The HMC-1.2 human mast cell (huMC) line is often employed in the study of attributes of neoplastic huMCs as found in patients with mastocytosis and their sensitivity to interventional drugs and . HMC-1.2 cells express constitutively active KIT, an essential growth factor receptor for huMC survival and function, due to the presence of two oncogenic mutations (D816V and V560G). However, systemic mastocytosis is commonly associated with a single D816V-KIT mutation. The functional consequences of the coexisting KIT mutations in HMC-1.2 cells are unknown. We used CRISPR/Cas9-engineering to reverse the V560G mutation in HMC-1.2 cells, resulting in a subline (HMC-1.3) with a single mono-allelic D816V-KIT variant. Transcriptome analyses predicted reduced activity in pathways involved in survival, cell-to-cell adhesion, and neoplasia in HMC-1.3 compared to HMC-1.2 cells, with differences in expression of molecular components and cell surface markers. Consistently, subcutaneous inoculation of HMC-1.3 into mice produced significantly smaller tumors than HMC-1.2 cells, and in colony assays, HMC-1.3 formed less numerous and smaller colonies than HMC-1.2 cells. However, in liquid culture conditions, the growth of HMC-1.2 and HMC-1.3 cells was comparable. Phosphorylation levels of ERK1/2, AKT and STAT5, representing pathways associated with constitutive oncogenic KIT signaling, were also similar between HMC-1.2 and HMC-1.3 cells. Despite these similarities in liquid culture, survival of HMC-1.3 cells was diminished in response to various pharmacological inhibitors, including tyrosine kinase inhibitors used clinically for treatment of advanced systemic mastocytosis, and JAK2 and BCL2 inhibitors, making HMC-1.3 more susceptible to these drugs than HMC-1.2 cells. Our study thus reveals that the additional V560G-KIT oncogenic variant in HMC-1.2 cells modifies transcriptional programs induced by D816V-KIT, confers a survival advantage, alters sensitivity to interventional drugs, and increases the tumorigenicity, suggesting that engineered huMCs with a single D816V-KIT variant may represent an improved preclinical model for mastocytosis.

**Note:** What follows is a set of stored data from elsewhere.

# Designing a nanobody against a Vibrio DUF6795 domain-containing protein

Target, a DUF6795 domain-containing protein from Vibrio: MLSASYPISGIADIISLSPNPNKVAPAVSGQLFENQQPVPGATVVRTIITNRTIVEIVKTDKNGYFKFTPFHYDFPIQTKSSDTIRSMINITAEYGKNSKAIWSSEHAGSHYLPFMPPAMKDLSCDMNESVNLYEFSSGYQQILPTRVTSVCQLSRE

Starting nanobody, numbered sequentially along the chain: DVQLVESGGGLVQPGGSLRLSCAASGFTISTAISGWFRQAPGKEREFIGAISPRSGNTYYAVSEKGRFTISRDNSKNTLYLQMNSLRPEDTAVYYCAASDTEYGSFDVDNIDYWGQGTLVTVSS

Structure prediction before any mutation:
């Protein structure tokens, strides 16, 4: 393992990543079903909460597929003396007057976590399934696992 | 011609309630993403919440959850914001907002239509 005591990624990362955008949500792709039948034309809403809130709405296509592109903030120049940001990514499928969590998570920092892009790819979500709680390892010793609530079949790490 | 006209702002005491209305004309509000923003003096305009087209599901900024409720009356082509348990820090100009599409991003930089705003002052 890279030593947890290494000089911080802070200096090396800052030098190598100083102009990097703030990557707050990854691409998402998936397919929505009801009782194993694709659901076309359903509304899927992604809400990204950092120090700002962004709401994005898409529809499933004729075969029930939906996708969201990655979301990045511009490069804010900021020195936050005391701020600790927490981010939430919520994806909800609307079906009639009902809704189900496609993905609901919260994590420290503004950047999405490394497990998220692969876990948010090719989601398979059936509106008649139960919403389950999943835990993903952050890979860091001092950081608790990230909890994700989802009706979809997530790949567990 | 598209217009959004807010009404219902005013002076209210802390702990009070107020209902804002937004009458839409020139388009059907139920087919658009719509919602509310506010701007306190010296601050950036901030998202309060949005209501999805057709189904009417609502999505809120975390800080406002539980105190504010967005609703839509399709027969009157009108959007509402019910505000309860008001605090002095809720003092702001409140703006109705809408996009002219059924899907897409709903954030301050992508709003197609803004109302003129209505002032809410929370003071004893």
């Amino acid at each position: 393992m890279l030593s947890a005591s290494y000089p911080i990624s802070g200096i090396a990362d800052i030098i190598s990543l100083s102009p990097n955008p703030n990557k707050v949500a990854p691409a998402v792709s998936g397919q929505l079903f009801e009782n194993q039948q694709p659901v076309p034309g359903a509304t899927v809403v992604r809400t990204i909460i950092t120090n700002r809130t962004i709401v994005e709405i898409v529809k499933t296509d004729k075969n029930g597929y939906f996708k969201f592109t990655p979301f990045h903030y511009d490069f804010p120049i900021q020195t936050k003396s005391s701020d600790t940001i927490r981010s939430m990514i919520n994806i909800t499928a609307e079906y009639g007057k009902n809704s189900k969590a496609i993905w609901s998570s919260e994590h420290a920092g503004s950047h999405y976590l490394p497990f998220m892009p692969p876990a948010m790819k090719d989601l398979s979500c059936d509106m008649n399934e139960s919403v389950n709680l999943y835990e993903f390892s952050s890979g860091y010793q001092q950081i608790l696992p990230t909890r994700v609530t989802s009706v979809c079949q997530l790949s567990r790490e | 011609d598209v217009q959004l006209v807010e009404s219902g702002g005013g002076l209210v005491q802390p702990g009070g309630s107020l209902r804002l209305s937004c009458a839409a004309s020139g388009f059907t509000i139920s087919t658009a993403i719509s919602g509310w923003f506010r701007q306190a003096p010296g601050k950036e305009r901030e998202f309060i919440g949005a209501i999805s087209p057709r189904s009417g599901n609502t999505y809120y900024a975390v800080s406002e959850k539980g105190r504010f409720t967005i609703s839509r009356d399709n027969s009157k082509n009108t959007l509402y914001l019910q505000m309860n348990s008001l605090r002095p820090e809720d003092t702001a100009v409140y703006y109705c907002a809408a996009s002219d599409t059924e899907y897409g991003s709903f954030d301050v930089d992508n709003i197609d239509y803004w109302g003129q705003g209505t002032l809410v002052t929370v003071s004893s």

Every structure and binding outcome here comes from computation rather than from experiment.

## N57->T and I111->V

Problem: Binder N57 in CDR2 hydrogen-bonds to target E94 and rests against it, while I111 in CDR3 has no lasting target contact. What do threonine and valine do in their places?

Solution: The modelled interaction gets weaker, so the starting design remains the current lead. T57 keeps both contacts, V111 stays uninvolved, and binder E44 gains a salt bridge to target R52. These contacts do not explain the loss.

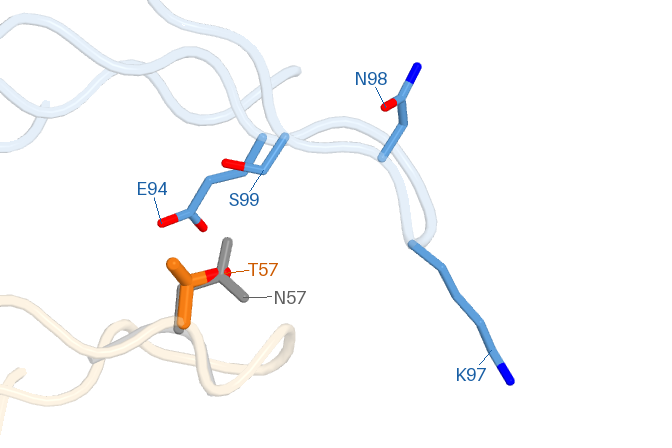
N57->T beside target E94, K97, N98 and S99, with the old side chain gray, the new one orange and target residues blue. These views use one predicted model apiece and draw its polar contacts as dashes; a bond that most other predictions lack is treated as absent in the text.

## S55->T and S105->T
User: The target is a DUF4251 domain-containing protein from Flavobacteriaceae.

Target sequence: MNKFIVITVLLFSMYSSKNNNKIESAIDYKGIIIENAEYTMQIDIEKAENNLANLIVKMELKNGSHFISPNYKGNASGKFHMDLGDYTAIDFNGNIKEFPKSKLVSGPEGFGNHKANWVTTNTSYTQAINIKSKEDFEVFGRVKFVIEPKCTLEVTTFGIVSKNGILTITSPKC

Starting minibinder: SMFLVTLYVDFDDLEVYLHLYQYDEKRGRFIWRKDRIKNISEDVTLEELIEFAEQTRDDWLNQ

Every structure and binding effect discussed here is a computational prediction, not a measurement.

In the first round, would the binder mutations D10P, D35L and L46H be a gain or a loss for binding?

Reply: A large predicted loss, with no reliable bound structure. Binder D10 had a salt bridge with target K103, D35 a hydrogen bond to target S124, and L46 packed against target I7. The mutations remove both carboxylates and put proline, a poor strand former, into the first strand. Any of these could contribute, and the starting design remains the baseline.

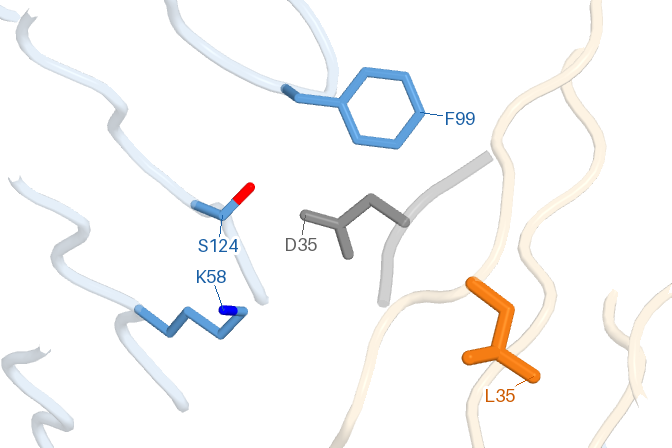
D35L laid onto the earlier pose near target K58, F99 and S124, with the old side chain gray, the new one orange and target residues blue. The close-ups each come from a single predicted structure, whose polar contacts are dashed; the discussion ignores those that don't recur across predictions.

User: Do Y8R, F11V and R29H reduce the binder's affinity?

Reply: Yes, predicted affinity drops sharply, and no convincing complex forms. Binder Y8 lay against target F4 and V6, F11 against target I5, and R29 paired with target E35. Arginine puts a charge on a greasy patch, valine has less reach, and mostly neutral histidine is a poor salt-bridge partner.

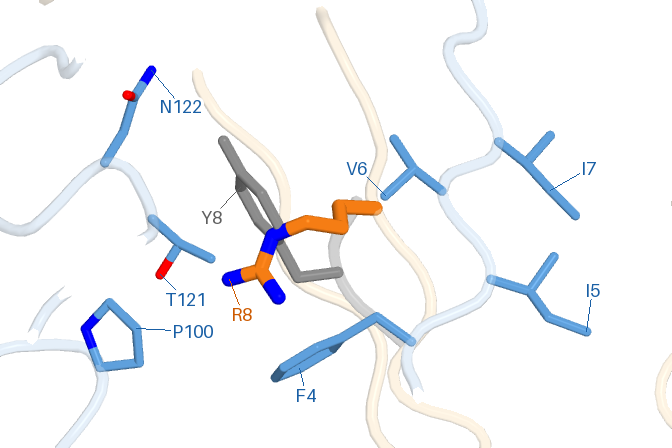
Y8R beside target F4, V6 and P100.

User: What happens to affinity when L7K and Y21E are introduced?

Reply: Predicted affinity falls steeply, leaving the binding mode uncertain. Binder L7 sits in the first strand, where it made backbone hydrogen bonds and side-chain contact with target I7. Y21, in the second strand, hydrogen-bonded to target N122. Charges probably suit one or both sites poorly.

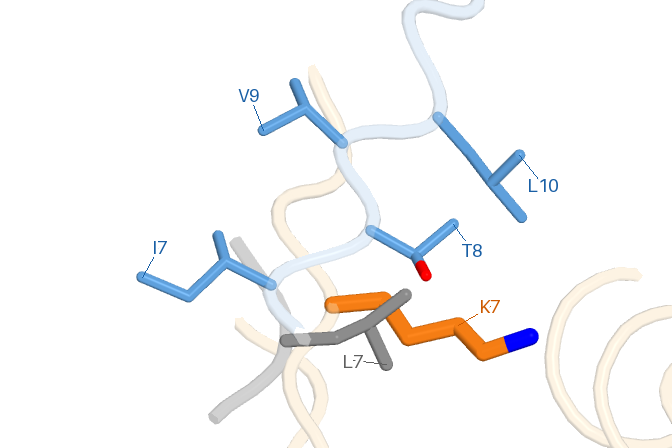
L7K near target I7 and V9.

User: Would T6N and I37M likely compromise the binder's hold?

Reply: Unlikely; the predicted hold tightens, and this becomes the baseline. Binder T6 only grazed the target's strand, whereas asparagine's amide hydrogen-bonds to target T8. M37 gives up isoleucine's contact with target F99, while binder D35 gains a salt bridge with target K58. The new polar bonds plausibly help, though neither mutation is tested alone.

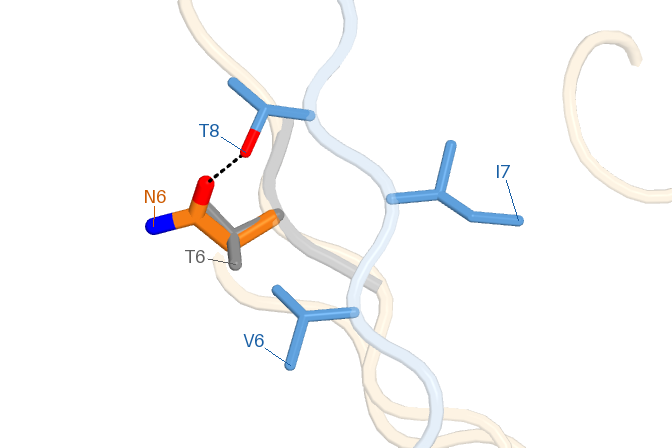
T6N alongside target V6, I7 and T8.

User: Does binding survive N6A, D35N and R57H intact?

HMC-1.2 人肥大细胞(huMC)系常用于研究肥大细胞肿瘤患者中发现的肿瘤性 huMC 的特性及其对干预性药物的敏感性。由于存在两种致癌突变(D816V 和 V560G),HMC-1.2 细胞持续表达构成性激活的 KIT,这是 huMC 存活和功能的必需生长因子受体。然而,系统性肥大细胞增多症通常与单个 D816V-KIT 突变相关。HMC-1.2 细胞中共同存在的 KIT 突变的功能后果尚不清楚。我们使用 CRISPR/Cas9 工程技术逆转 HMC-1.2 细胞中的 V560G 突变,产生了一个亚系(HMC-1.3),其中存在单个单等位基因 D816V-KIT 变体。转录组分析预测,与 HMC-1.2 细胞相比,HMC-1.3 中涉及存活、细胞间粘附和肿瘤发生的途径活性降低,分子成分和细胞表面标志物的表达存在差异。一致地,HMC-1.3 细胞的皮下接种在小鼠中产生的肿瘤明显小于 HMC-1.2 细胞,并且在集落测定中,HMC-1.3 细胞形成的集落数量较少且较小。然而,在液体培养条件下,HMC-1.2 和 HMC-1.3 细胞的生长相似。ERK1/2、AKT 和 STAT5 的磷酸化水平,代表与组成性致癌 KIT 信号相关的途径,在 HMC-1.2 和 HMC-1.3 细胞之间也相似。尽管在液体培养中有这些相似之处,但 HMC-1.3 细胞对各种药理抑制剂的存活能力降低,包括临床上用于治疗晚期系统性肥大细胞增多症的酪氨酸激酶抑制剂以及 JAK2 和 BCL2 抑制剂,使 HMC-1.3 细胞对这些药物比 HMC-1.2 细胞更敏感。因此,我们的研究表明,HMC-1.2 细胞中额外的 V560G-KIT 致癌变体改变了由 D816V-KIT 诱导的转录程序,赋予了生存优势,改变了对干预性药物的敏感性,并增加了致瘤性,表明具有单个 D816V-KIT 变体的工程化 huMC 可能代表一种改进的肥大细胞增多症的临床前模型。